## Data for this task:
________
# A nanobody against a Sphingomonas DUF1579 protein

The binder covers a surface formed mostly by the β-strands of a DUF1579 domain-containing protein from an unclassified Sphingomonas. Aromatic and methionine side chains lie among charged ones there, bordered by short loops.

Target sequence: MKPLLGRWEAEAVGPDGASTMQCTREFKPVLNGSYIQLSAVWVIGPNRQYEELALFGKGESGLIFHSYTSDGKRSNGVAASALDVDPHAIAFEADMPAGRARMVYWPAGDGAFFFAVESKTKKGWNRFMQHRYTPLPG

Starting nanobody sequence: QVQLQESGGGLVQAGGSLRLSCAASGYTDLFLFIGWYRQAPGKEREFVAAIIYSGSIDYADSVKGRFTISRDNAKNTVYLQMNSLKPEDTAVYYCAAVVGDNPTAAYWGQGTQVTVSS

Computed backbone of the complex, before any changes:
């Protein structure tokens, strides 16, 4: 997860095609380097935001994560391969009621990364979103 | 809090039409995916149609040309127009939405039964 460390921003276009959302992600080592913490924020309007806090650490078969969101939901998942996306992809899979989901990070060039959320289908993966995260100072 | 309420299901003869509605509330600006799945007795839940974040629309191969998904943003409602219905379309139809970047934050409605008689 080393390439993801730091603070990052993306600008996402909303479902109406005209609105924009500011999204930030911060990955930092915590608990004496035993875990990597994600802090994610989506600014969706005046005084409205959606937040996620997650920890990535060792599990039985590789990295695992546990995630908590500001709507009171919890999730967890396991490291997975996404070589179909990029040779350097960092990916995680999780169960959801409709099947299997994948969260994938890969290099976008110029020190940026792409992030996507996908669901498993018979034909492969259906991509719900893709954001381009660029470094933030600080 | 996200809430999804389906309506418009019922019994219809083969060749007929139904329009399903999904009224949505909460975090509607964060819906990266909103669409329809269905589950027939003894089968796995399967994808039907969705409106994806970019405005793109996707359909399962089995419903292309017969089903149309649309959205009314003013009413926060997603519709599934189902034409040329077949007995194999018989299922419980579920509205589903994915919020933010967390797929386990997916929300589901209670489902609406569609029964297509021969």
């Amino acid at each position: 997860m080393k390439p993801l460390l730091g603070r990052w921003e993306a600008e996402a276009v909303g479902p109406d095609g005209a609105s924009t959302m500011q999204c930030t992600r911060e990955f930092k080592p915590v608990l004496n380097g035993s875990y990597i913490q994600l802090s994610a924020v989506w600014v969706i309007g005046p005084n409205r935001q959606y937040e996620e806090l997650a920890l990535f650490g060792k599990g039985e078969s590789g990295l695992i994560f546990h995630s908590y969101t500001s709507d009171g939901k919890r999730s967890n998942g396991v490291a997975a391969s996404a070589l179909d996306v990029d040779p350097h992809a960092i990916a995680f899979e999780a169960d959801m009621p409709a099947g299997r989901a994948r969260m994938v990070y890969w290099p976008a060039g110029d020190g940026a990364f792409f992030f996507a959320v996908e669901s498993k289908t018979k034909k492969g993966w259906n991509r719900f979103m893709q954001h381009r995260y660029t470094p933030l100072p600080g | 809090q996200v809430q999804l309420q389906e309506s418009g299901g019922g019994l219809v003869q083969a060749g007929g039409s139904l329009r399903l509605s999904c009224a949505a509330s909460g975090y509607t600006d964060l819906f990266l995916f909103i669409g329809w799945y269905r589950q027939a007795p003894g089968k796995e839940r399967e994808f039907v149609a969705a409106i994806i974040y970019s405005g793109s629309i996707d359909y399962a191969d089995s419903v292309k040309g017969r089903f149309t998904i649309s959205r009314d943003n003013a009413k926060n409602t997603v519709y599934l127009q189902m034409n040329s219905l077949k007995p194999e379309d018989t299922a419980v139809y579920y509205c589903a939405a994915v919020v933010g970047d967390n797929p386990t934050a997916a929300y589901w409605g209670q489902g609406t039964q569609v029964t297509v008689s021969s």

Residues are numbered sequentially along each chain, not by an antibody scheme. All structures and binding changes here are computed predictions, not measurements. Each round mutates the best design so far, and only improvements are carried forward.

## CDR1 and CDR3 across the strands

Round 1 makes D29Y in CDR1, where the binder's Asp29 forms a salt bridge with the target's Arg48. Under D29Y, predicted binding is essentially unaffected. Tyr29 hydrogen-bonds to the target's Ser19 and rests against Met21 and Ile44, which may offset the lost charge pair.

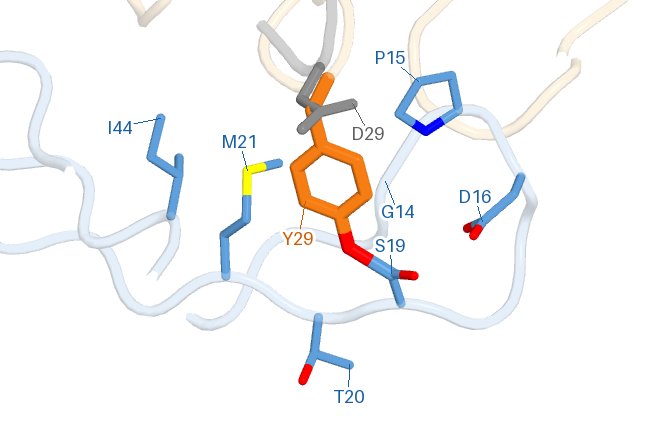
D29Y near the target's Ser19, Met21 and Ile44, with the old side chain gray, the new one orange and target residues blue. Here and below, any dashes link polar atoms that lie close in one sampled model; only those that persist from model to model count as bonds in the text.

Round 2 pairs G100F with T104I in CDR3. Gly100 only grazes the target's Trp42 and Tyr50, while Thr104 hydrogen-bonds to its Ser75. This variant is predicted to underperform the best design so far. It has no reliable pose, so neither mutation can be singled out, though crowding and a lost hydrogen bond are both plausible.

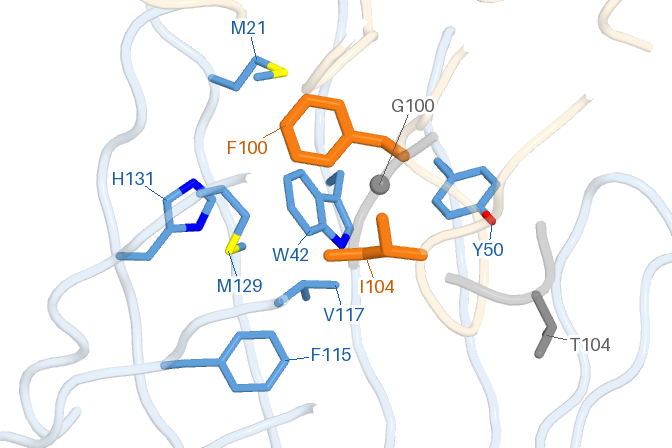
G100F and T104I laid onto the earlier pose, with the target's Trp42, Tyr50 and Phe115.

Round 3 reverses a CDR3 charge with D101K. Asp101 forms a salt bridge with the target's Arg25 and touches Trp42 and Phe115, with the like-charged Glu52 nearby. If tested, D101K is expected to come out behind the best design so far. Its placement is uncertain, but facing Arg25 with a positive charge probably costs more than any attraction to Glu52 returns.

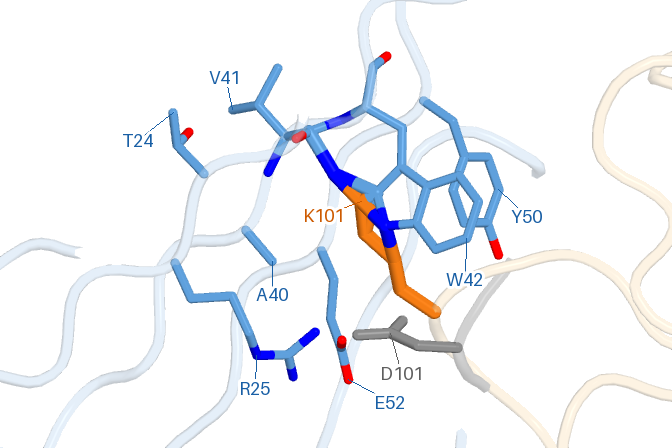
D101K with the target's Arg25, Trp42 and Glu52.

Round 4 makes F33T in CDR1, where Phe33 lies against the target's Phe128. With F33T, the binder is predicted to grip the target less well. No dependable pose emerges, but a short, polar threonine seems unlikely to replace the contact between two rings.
________
## Task brief:
With the pictures omitted, copy the entries above exactly from the line containing "D29Y near the" through the line containing "G100F and T104I", both lines included.

## Result of the exercise:
D29Y near the target's Ser19, Met21 and Ile44, with the old side chain gray, the new one orange and target residues blue. Here and below, any dashes link polar atoms that lie close in one sampled model; only those that persist from model to model count as bonds in the text.

Round 2 pairs G100F with T104I in CDR3. Gly100 only grazes the target's Trp42 and Tyr50, while Thr104 hydrogen-bonds to its Ser75. This variant is predicted to underperform the best design so far. It has no reliable pose, so neither mutation can be singled out, though crowding and a lost hydrogen bond are both plausible.

G100F and T104I laid onto the earlier pose, with the target's Trp42, Tyr50 and Phe115.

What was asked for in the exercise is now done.